虽然是两个组双机拍摄,但因之前拍摄的进度太慢,要赶在九月底完成,十月一日上映,仍是很困难的事。摄制组只有加班加点,赶在计划时间拍完。


在《红岩》跟片学习的父亲

整个前期拍摄完毕停机后,副导演带领演员们在录音室配外景的对白和音响,父亲就坐在水华导演旁边,在小放映室观看剪辑师剪的样片,两个剪接师每人拿一段剪好的片子给导演看,导演边看边提出哪里应该怎样剪,哪里节奏太快,哪里节奏太慢,哪些镜头去掉,那些镜头补上,使父亲认识到,后期剪辑这一工作,是体现导演构思最关健、最重要的阶段。两个剪接轮流给导演看剪好的样片,导演提出修改意见后,剪接师便去剪接室里进行修改,另一个剪接师把另一段改好的样片拿给导演看,导演又提出修改意见……这样车轮战法,父亲和导演整天泡在放映室,三顿饭是食堂送来,吃住在放映室,经过四天四夜通宵达旦的加班工作,等全片编剪好时,父亲和水华导演倒在的沙发椅上就睡着了,这一睡就是一天一夜,第三天有人把他们叫醒,说是领导要来看片审查,父亲才离开放映间。

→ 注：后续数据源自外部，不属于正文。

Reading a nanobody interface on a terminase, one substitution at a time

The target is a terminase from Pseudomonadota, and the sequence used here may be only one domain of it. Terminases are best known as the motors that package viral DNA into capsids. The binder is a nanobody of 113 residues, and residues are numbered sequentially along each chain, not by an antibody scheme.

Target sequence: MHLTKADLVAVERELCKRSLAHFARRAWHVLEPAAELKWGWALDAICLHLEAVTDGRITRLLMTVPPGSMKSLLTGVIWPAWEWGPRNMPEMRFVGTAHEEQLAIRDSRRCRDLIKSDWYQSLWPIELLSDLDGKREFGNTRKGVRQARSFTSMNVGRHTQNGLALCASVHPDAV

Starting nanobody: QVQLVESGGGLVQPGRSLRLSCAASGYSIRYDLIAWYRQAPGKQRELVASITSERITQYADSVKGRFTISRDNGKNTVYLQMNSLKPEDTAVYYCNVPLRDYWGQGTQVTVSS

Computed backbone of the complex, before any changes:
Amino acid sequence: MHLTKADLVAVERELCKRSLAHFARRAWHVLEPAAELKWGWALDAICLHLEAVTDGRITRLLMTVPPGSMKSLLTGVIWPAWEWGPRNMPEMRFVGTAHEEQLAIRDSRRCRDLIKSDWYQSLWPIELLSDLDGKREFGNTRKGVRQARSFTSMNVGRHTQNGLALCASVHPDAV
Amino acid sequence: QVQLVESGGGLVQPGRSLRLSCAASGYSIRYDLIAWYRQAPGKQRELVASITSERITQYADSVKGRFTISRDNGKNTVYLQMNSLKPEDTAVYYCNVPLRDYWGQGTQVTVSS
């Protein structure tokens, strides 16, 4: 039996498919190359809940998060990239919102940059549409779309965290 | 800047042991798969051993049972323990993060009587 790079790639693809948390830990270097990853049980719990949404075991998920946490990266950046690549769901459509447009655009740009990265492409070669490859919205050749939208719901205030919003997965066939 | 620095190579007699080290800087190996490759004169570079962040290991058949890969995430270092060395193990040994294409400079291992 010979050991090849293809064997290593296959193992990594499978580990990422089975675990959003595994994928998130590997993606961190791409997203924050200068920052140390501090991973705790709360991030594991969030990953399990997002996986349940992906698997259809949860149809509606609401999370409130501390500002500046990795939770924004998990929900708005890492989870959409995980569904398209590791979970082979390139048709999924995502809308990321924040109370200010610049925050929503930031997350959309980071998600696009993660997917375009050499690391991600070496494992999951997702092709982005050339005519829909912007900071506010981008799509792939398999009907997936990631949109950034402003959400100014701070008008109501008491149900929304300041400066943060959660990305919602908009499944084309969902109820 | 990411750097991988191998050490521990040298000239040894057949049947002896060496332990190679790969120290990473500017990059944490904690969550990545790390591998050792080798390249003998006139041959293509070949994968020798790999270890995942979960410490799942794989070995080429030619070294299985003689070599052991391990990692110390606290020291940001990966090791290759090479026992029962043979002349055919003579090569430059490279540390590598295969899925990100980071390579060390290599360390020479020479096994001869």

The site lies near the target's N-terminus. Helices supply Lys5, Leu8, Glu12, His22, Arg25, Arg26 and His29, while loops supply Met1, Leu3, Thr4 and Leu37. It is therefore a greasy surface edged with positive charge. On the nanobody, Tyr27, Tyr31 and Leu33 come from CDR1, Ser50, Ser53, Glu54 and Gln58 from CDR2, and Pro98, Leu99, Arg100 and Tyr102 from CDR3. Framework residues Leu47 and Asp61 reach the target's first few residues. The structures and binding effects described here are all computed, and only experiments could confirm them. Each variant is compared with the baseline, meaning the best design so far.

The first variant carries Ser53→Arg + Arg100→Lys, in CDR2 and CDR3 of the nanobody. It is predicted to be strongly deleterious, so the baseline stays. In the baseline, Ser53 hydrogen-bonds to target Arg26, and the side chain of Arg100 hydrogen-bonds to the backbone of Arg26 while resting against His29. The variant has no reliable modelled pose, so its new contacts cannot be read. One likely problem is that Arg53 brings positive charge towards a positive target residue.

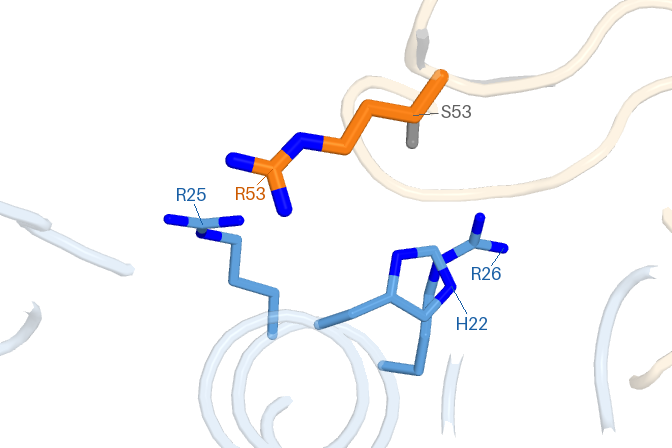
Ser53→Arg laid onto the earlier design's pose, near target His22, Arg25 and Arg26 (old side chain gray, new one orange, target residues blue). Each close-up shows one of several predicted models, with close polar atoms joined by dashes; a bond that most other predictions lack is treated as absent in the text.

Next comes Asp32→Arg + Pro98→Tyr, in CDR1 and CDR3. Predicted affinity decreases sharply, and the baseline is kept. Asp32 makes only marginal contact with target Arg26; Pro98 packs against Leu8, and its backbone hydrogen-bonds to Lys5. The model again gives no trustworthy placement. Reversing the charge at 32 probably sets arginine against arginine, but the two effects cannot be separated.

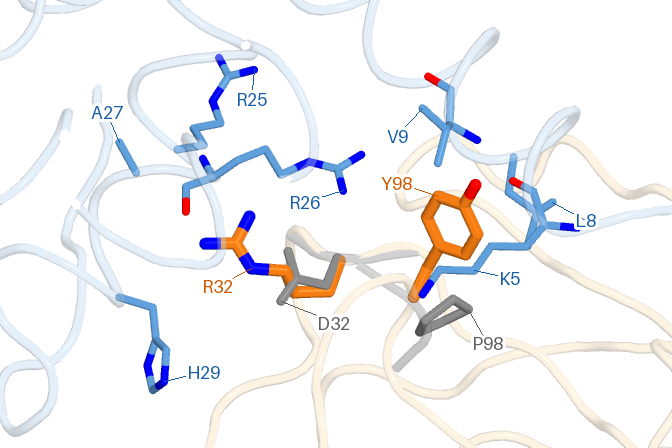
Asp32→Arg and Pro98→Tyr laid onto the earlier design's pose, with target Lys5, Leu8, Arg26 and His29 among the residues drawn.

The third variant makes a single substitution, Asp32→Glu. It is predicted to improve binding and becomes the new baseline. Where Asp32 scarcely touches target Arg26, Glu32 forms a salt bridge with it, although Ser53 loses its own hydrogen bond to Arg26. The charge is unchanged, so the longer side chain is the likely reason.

《红岩》拍摄完成后,父亲打算带领学习小组继续在北影再跟一部影片拍摄,当时父亲选择导演成荫,因他所导演的影片《南征北战》、《万水千山》、《停战以后》,都与水华导演的作品的风格不同,就在这时,峨影厂的领导通知父亲,学习小组全体人员立即返厂,有重要任务。父亲他们五人便匆匆离京回蓉了。

通过这次《红岩》摄制组的跟组学习,父亲参与了影片从前期拍摄到后期制作的全部工作,熟悉了影片拍摄生产的全过程,掌握了故事片创作方法,为后面导演《朋友之间》筑牢了根基。